**Work instructions:**
Lines containing the word "domain" are the ones to copy from the records below.
Start of Record excerpts
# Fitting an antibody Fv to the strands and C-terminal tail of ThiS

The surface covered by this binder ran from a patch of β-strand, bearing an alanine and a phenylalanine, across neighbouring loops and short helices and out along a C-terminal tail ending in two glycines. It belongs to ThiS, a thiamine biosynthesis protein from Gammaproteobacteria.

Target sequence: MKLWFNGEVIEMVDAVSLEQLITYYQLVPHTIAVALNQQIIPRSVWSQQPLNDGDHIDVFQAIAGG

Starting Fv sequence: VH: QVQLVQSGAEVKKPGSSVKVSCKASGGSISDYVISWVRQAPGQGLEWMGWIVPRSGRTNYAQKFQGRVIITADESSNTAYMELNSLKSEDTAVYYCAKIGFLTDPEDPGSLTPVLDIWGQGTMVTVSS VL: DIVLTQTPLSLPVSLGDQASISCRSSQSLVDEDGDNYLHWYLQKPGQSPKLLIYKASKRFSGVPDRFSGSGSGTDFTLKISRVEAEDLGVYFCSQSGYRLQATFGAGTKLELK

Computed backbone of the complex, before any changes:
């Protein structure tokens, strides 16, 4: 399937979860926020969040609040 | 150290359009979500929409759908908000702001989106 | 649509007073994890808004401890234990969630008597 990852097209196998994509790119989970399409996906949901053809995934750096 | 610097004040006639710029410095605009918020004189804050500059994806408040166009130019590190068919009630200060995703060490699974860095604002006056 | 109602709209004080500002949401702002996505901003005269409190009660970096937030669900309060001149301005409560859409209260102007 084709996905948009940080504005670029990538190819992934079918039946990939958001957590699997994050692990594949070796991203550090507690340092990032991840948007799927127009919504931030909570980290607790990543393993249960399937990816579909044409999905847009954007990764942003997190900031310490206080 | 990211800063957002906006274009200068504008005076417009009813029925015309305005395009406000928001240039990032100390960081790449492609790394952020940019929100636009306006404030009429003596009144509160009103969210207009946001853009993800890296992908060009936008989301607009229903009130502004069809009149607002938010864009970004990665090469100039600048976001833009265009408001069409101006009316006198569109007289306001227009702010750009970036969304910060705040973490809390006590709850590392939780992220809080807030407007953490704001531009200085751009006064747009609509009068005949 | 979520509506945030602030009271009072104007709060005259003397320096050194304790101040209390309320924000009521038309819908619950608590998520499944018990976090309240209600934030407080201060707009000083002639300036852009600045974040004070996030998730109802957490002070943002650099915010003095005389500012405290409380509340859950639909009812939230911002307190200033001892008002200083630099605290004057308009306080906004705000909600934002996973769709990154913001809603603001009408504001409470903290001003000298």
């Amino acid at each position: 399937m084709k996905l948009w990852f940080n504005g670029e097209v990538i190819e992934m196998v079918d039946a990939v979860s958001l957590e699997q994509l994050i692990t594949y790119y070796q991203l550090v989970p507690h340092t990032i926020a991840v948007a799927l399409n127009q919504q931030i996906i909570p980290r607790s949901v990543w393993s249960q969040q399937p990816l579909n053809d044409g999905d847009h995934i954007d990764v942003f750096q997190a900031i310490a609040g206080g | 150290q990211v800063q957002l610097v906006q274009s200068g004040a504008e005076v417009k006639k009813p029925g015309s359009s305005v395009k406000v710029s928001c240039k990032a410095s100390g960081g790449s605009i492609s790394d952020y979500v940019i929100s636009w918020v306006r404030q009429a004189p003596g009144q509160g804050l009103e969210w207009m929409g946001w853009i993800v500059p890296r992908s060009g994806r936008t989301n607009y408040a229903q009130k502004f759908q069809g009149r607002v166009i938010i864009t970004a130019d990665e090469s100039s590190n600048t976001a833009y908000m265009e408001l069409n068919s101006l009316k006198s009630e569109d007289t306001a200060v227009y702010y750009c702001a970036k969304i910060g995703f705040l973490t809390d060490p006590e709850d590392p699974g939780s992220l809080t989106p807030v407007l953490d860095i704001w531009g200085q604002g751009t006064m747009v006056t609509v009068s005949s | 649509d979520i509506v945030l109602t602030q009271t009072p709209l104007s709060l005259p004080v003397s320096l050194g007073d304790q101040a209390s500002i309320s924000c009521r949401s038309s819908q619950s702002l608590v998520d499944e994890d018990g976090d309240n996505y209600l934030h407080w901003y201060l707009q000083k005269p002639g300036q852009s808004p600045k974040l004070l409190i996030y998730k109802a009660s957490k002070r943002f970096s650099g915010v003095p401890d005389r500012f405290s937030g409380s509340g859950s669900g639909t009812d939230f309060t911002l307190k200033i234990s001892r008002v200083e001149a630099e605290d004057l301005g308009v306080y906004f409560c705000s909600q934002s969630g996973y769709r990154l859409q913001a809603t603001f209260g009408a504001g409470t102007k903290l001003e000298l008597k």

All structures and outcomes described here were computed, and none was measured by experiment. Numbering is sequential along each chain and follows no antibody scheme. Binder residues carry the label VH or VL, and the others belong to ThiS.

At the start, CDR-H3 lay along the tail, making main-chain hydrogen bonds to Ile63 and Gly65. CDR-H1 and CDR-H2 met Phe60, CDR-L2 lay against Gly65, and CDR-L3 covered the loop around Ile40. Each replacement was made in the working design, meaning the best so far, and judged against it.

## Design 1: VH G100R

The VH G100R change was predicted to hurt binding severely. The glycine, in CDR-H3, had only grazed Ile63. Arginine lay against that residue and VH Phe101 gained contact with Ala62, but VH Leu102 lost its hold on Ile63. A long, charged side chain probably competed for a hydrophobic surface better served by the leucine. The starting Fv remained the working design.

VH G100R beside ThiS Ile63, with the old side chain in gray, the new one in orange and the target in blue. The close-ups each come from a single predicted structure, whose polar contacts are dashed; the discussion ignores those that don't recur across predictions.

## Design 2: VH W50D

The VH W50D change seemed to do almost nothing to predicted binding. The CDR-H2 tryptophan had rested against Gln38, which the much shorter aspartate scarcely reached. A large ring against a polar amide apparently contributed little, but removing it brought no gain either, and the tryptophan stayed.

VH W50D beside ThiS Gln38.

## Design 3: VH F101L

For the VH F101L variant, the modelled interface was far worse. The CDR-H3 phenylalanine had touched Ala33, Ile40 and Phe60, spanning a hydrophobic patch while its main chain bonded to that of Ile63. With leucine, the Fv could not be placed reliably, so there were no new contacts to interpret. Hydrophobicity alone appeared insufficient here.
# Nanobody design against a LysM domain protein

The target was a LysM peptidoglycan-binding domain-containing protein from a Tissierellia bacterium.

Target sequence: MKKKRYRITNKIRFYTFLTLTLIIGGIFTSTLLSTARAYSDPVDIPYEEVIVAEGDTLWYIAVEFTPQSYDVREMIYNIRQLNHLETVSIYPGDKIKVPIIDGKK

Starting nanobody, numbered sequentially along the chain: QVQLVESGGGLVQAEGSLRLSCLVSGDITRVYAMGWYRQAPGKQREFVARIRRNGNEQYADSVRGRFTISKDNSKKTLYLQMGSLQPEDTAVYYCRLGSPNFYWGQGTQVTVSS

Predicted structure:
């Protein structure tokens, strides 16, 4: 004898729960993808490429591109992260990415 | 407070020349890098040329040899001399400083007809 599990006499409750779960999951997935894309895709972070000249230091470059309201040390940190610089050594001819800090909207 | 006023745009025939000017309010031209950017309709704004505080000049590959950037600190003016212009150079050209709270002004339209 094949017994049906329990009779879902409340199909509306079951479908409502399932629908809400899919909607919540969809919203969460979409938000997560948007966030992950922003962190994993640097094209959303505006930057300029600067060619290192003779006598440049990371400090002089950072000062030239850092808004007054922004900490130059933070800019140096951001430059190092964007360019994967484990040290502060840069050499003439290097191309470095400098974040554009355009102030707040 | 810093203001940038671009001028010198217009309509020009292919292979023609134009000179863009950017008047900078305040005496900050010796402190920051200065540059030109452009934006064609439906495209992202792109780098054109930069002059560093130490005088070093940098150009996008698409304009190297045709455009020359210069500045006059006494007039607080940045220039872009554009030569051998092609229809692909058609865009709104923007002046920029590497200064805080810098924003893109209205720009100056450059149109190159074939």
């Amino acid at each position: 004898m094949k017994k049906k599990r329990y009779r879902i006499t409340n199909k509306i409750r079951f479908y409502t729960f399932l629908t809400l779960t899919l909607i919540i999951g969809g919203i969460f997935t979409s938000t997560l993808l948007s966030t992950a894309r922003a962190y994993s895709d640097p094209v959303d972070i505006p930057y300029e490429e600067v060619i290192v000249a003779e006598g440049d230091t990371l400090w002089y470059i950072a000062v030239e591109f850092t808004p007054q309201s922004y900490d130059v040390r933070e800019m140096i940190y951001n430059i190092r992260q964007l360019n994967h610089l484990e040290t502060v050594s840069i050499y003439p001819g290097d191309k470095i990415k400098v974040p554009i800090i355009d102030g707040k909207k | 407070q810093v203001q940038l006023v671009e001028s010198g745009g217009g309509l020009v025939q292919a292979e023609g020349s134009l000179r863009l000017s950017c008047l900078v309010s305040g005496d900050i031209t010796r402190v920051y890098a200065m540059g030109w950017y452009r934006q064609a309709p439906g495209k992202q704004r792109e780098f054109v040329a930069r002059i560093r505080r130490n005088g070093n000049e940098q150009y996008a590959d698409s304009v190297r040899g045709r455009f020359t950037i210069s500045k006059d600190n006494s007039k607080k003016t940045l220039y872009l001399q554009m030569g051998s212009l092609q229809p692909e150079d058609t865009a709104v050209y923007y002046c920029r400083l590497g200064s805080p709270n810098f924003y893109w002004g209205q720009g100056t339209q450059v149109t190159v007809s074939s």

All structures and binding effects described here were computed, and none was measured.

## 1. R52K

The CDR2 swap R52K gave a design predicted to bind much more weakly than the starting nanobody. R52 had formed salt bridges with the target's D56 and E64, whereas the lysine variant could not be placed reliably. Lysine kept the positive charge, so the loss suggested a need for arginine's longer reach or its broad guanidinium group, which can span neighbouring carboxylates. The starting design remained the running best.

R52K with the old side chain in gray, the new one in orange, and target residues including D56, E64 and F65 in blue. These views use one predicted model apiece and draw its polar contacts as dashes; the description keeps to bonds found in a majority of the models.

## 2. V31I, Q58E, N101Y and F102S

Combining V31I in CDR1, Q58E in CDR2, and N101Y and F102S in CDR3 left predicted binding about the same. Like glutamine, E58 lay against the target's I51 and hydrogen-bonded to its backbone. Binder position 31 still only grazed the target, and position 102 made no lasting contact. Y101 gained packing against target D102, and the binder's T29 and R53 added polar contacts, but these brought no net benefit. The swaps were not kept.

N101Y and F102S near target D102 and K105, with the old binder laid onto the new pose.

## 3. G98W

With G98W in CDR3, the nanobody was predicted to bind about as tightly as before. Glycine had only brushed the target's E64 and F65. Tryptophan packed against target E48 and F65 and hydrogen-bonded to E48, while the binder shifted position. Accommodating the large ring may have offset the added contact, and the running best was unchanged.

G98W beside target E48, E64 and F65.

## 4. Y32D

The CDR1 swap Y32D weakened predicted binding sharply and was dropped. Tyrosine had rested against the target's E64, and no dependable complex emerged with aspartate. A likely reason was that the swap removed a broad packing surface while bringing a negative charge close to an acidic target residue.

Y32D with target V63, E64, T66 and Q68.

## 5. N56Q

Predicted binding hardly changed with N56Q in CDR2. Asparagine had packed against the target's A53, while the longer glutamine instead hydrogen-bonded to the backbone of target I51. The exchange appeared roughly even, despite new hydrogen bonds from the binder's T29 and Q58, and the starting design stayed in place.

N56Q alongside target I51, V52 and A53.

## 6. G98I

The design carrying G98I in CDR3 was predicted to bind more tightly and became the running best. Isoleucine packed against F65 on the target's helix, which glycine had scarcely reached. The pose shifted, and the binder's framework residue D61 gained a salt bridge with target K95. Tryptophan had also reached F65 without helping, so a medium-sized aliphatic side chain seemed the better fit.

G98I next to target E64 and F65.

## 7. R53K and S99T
End of Record excerpts
**Problem solution:**
# Nanobody design against a LysM domain protein
The target was a LysM peptidoglycan-binding domain-containing protein from a Tissierellia bacterium.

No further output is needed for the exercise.